Lors du dernier CA de l'ASBL Chemins de Wallonie, quelque 80 cas ont été passés en revue dont 16 en Hainaut: «Cette augmentation d'obstructions, de voies de fait, de vandalisme, de signalétiques arrachées, de poses de panneaux dissuasifs illégaux… est interpellante et, en l'absence d'interface, les positions risquent de se radicaliser.» La vague de demandes de suppression et cette stratégie de mise devant le fait accompli n'épargnent pas la Wallonie picarde. En 2020-2021, notre journal a relaté plusieurs cas: le sentier du Bédeau (Kain), Eul Vouye Daniel (Buissenal), le sentier 119 (Frasnes-lez-Buissenal), le chemin de la coupure de Léaucourt (Pecq) les sentiers 176 et 221 (Ellezelles) ou encore le chemin 10 (Warchin).

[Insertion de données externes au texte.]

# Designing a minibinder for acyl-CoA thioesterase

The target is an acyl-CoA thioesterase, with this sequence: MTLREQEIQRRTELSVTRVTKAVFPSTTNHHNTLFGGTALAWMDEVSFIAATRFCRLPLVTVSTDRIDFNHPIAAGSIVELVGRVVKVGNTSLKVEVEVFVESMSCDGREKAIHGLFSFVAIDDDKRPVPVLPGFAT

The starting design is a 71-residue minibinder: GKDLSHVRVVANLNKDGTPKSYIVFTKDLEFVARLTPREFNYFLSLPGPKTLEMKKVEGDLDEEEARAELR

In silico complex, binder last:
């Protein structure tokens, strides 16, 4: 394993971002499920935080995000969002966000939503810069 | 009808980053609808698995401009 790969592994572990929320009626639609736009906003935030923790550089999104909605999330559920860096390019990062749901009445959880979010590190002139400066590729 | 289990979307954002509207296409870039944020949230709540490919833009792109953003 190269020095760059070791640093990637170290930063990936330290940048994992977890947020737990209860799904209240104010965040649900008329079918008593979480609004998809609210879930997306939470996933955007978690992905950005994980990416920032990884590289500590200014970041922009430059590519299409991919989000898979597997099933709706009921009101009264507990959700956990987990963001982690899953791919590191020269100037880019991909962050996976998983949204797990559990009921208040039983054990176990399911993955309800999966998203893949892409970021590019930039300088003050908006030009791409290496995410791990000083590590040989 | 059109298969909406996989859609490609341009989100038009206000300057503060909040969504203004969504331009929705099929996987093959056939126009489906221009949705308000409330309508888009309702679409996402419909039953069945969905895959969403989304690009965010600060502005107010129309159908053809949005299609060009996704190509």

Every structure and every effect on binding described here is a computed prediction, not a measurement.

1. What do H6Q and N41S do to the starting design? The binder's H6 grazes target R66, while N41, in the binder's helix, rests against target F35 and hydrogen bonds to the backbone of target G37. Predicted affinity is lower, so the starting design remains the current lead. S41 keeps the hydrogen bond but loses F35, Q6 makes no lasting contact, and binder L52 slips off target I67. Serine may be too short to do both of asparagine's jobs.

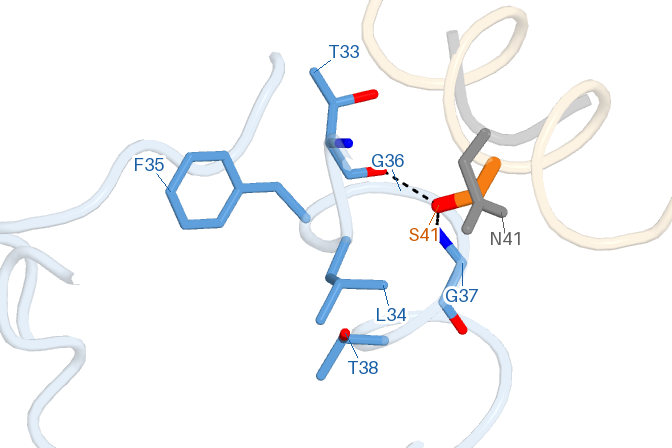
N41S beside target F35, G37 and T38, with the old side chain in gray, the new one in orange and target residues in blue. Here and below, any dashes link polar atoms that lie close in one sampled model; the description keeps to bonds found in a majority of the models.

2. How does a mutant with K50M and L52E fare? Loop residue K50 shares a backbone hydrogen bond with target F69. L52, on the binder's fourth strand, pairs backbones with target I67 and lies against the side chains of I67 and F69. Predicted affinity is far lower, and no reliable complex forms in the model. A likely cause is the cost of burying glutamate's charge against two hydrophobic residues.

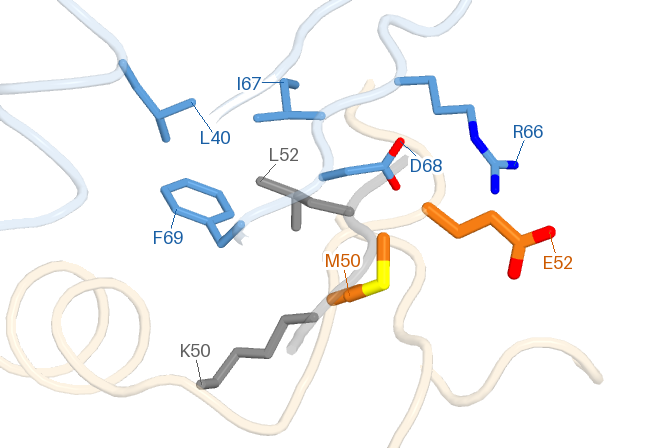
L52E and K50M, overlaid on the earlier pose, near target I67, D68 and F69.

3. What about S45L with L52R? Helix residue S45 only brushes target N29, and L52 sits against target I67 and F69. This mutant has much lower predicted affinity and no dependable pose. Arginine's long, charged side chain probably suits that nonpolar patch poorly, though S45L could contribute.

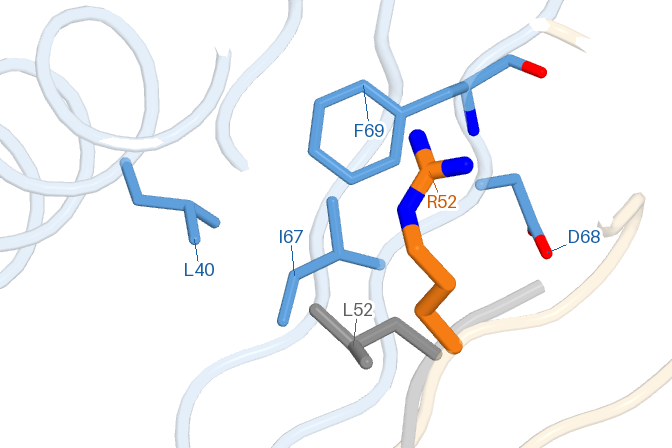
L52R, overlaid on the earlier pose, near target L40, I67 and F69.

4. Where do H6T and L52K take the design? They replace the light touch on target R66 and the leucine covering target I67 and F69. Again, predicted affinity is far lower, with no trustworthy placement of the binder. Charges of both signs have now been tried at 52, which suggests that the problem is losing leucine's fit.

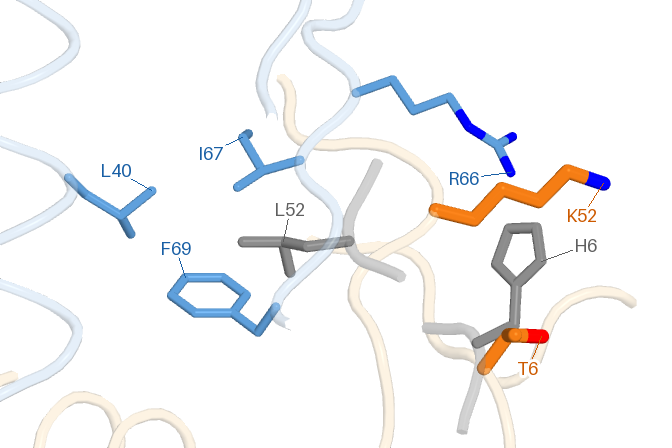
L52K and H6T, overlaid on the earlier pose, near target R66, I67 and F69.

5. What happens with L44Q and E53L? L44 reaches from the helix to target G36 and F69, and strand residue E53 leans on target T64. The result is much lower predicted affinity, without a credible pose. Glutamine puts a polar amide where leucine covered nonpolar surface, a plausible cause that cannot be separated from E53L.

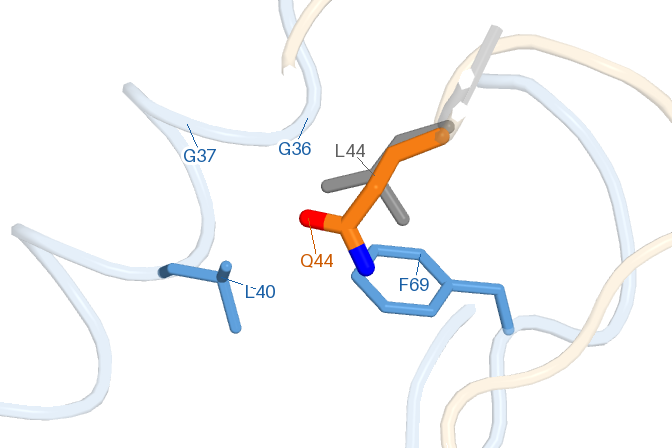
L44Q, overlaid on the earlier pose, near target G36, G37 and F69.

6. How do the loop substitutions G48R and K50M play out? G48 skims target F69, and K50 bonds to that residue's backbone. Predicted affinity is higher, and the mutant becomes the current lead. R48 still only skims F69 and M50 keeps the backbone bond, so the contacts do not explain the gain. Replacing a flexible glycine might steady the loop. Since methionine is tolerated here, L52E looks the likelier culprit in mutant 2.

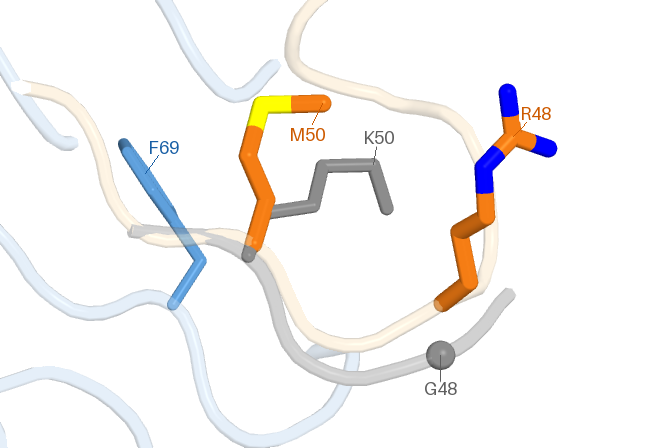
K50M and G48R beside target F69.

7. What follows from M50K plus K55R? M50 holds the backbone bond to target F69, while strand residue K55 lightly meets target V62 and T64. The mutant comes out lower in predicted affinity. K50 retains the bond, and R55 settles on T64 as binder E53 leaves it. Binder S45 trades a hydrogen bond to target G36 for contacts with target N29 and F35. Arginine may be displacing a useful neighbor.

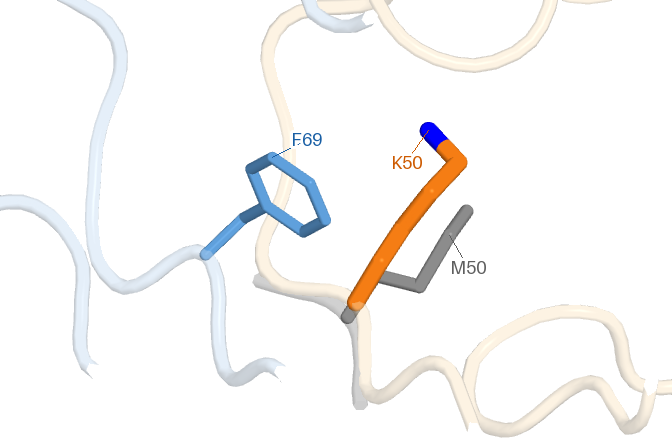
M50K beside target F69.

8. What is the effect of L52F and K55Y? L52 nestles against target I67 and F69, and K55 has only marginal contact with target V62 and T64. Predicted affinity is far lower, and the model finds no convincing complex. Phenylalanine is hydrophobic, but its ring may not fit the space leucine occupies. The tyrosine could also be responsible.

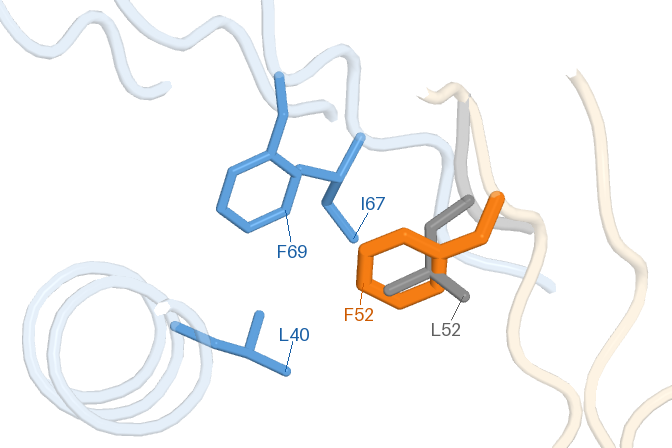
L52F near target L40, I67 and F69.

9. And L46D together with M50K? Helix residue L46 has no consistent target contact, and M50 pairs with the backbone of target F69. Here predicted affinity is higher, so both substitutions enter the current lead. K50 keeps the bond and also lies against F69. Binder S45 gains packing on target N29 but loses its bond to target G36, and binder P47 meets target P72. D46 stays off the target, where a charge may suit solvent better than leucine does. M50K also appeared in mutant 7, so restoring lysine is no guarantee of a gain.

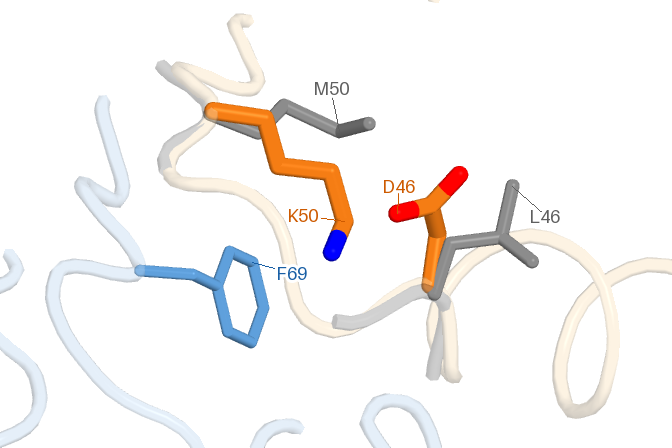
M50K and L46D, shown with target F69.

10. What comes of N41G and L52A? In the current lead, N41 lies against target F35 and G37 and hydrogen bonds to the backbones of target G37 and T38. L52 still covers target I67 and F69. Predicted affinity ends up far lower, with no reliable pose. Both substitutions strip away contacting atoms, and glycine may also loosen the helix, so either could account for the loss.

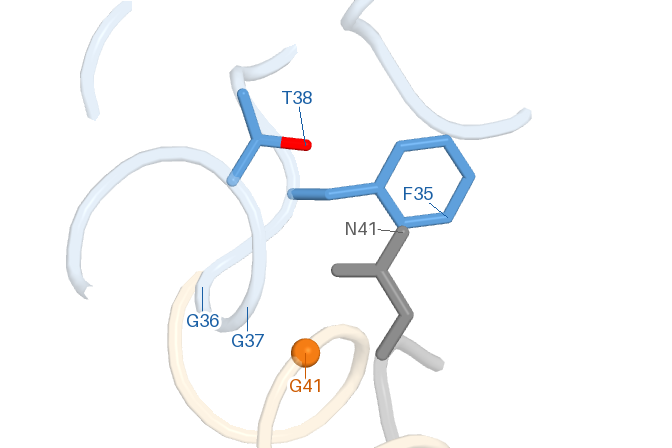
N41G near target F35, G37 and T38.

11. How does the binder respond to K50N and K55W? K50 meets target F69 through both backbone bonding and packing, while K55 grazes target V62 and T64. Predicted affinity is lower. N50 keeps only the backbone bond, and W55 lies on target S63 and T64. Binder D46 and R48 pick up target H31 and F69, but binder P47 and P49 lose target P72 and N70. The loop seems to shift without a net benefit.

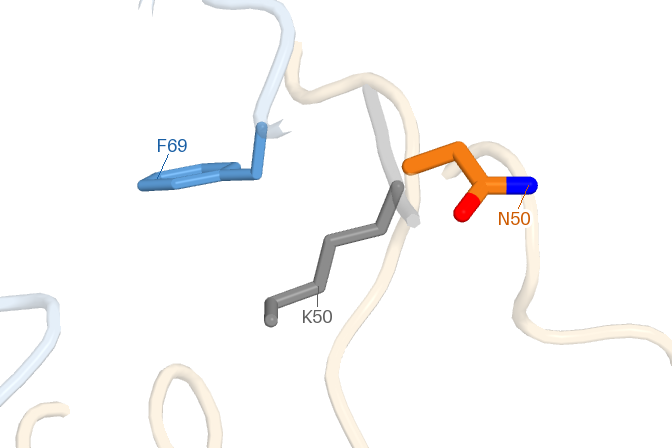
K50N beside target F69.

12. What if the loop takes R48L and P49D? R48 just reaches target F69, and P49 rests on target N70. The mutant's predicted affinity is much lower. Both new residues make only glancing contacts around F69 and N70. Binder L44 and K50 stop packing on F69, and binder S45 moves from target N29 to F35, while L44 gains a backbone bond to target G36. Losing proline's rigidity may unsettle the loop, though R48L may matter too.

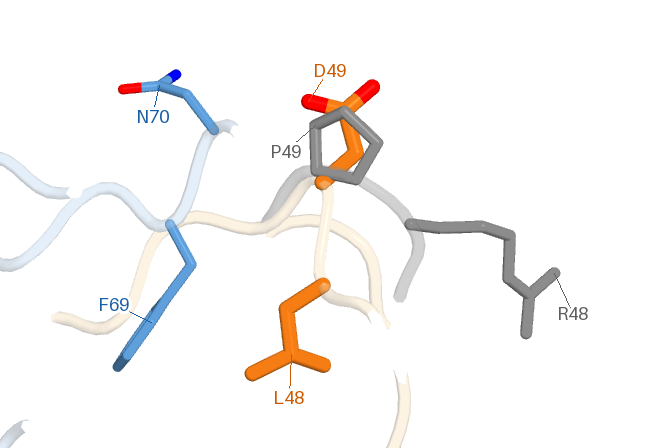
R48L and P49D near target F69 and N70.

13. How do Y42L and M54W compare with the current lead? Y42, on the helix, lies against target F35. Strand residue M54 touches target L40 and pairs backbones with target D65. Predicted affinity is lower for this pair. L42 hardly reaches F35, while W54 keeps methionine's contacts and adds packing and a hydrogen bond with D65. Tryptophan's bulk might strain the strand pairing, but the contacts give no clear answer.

«À chaque fois, des sentinelles ont donné l'alerte. Il s'est ensuivi des dépôts de plaintes, des constats de police, des enquêtes publiques, des pétitions…, commente M. Richart. Certaines procédures ont abouti et ont rendu leur verdict. Pour deux cas ci-avant mentionnés, l'enquête publique a fait «pschitt» puisque, des mois après la clôture de l'enquête, les résultats n'ont pas été communiqués! Ces hors délais en disent long sur l'imbroglio provoqué par les personnes qui s'imaginaient que leur demande de suppression passerait comme une lettre à la poste. Quand comprendront-ils qu'il vaut mieux chercher une solution à l'amiable (tourniquets, chicanes, échaliers, barrières ouvrables, déplacements alternatifs crédibles) que de s'aventurer dans des procédures onéreuses et à l'issue encore plus problématique?»